Task item => Give the data back exactly. Leave out any images.

(Given entries)

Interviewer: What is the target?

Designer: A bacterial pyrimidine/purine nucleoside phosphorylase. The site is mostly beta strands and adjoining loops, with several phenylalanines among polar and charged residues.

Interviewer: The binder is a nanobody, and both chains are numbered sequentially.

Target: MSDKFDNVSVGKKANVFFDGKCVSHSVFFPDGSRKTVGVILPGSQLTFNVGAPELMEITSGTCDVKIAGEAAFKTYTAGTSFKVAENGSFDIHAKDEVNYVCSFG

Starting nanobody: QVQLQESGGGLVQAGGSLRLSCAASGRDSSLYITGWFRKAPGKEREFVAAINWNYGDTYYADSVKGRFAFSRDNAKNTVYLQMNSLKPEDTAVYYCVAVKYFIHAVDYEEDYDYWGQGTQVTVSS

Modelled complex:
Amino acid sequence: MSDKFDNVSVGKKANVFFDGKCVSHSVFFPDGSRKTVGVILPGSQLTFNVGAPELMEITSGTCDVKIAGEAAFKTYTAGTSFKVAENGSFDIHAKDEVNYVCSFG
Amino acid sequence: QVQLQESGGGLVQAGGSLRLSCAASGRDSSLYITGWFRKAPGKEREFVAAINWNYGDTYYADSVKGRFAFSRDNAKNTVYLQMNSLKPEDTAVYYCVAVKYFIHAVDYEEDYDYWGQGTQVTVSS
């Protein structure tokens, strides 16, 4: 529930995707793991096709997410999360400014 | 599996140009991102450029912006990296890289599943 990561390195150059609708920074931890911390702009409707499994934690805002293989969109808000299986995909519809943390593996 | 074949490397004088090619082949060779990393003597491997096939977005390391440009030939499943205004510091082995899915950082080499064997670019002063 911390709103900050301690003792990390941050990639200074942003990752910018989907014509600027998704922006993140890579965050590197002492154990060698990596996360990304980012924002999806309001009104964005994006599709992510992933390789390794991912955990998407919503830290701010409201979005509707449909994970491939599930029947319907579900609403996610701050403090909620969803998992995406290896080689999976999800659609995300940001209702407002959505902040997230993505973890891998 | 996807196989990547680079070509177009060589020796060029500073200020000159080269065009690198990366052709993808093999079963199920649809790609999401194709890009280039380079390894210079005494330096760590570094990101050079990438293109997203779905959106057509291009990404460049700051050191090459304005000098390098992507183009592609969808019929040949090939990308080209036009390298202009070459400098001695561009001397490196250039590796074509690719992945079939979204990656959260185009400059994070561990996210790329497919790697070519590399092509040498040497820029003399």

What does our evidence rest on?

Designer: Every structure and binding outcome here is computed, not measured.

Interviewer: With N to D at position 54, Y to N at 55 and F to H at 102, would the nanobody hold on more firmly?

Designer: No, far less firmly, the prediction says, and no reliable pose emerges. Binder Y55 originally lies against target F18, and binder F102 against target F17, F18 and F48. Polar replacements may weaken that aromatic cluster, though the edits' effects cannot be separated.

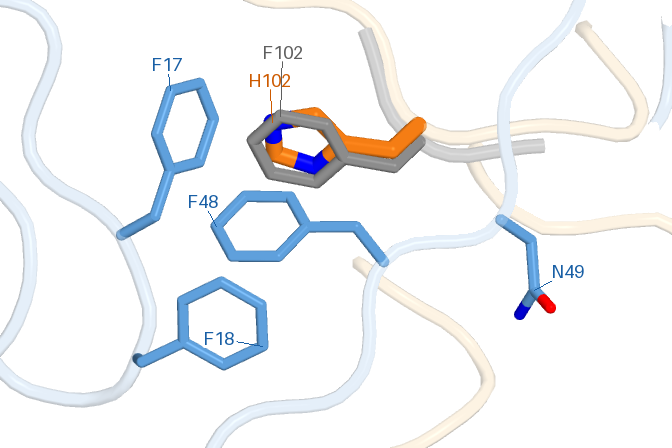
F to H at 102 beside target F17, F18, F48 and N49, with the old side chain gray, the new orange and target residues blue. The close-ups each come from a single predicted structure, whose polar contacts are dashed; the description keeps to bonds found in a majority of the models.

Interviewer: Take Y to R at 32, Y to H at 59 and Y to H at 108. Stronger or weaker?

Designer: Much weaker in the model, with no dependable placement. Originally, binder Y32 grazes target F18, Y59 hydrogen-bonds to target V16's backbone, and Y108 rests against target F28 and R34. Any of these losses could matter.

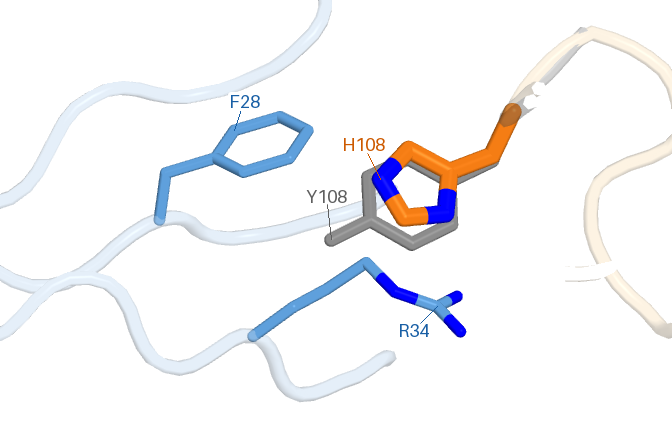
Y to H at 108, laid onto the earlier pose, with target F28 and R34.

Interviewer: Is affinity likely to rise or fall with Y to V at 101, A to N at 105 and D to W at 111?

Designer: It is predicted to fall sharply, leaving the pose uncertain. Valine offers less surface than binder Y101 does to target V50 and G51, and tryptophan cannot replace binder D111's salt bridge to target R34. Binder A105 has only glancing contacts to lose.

(End Given entries)

Solution below =>
Interviewer: What is the target?

Designer: A bacterial pyrimidine/purine nucleoside phosphorylase. The site is mostly beta strands and adjoining loops, with several phenylalanines among polar and charged residues.

Interviewer: The binder is a nanobody, and both chains are numbered sequentially.

Target: MSDKFDNVSVGKKANVFFDGKCVSHSVFFPDGSRKTVGVILPGSQLTFNVGAPELMEITSGTCDVKIAGEAAFKTYTAGTSFKVAENGSFDIHAKDEVNYVCSFG

Starting nanobody: QVQLQESGGGLVQAGGSLRLSCAASGRDSSLYITGWFRKAPGKEREFVAAINWNYGDTYYADSVKGRFAFSRDNAKNTVYLQMNSLKPEDTAVYYCVAVKYFIHAVDYEEDYDYWGQGTQVTVSS

Modelled complex:
Amino acid sequence: MSDKFDNVSVGKKANVFFDGKCVSHSVFFPDGSRKTVGVILPGSQLTFNVGAPELMEITSGTCDVKIAGEAAFKTYTAGTSFKVAENGSFDIHAKDEVNYVCSFG
Amino acid sequence: QVQLQESGGGLVQAGGSLRLSCAASGRDSSLYITGWFRKAPGKEREFVAAINWNYGDTYYADSVKGRFAFSRDNAKNTVYLQMNSLKPEDTAVYYCVAVKYFIHAVDYEEDYDYWGQGTQVTVSS
């Protein structure tokens, strides 16, 4: 529930995707793991096709997410999360400014 | 599996140009991102450029912006990296890289599943 990561390195150059609708920074931890911390702009409707499994934690805002293989969109808000299986995909519809943390593996 | 074949490397004088090619082949060779990393003597491997096939977005390391440009030939499943205004510091082995899915950082080499064997670019002063 911390709103900050301690003792990390941050990639200074942003990752910018989907014509600027998704922006993140890579965050590197002492154990060698990596996360990304980012924002999806309001009104964005994006599709992510992933390789390794991912955990998407919503830290701010409201979005509707449909994970491939599930029947319907579900609403996610701050403090909620969803998992995406290896080689999976999800659609995300940001209702407002959505902040997230993505973890891998 | 996807196989990547680079070509177009060589020796060029500073200020000159080269065009690198990366052709993808093999079963199920649809790609999401194709890009280039380079390894210079005494330096760590570094990101050079990438293109997203779905959106057509291009990404460049700051050191090459304005000098390098992507183009592609969808019929040949090939990308080209036009390298202009070459400098001695561009001397490196250039590796074509690719992945079939979204990656959260185009400059994070561990996210790329497919790697070519590399092509040498040497820029003399």

What does our evidence rest on?

Designer: Every structure and binding outcome here is computed, not measured.

Interviewer: With N to D at position 54, Y to N at 55 and F to H at 102, would the nanobody hold on more firmly?

Designer: No, far less firmly, the prediction says, and no reliable pose emerges. Binder Y55 originally lies against target F18, and binder F102 against target F17, F18 and F48. Polar replacements may weaken that aromatic cluster, though the edits' effects cannot be separated.

F to H at 102 beside target F17, F18, F48 and N49, with the old side chain gray, the new orange and target residues blue. The close-ups each come from a single predicted structure, whose polar contacts are dashed; the description keeps to bonds found in a majority of the models.

Interviewer: Take Y to R at 32, Y to H at 59 and Y to H at 108. Stronger or weaker?

Designer: Much weaker in the model, with no dependable placement. Originally, binder Y32 grazes target F18, Y59 hydrogen-bonds to target V16's backbone, and Y108 rests against target F28 and R34. Any of these losses could matter.

Y to H at 108, laid onto the earlier pose, with target F28 and R34.

Interviewer: Is affinity likely to rise or fall with Y to V at 101, A to N at 105 and D to W at 111?

Designer: It is predicted to fall sharply, leaving the pose uncertain. Valine offers less surface than binder Y101 does to target V50 and G51, and tryptophan cannot replace binder D111's salt bridge to target R34. Binder A105 has only glancing contacts to lose.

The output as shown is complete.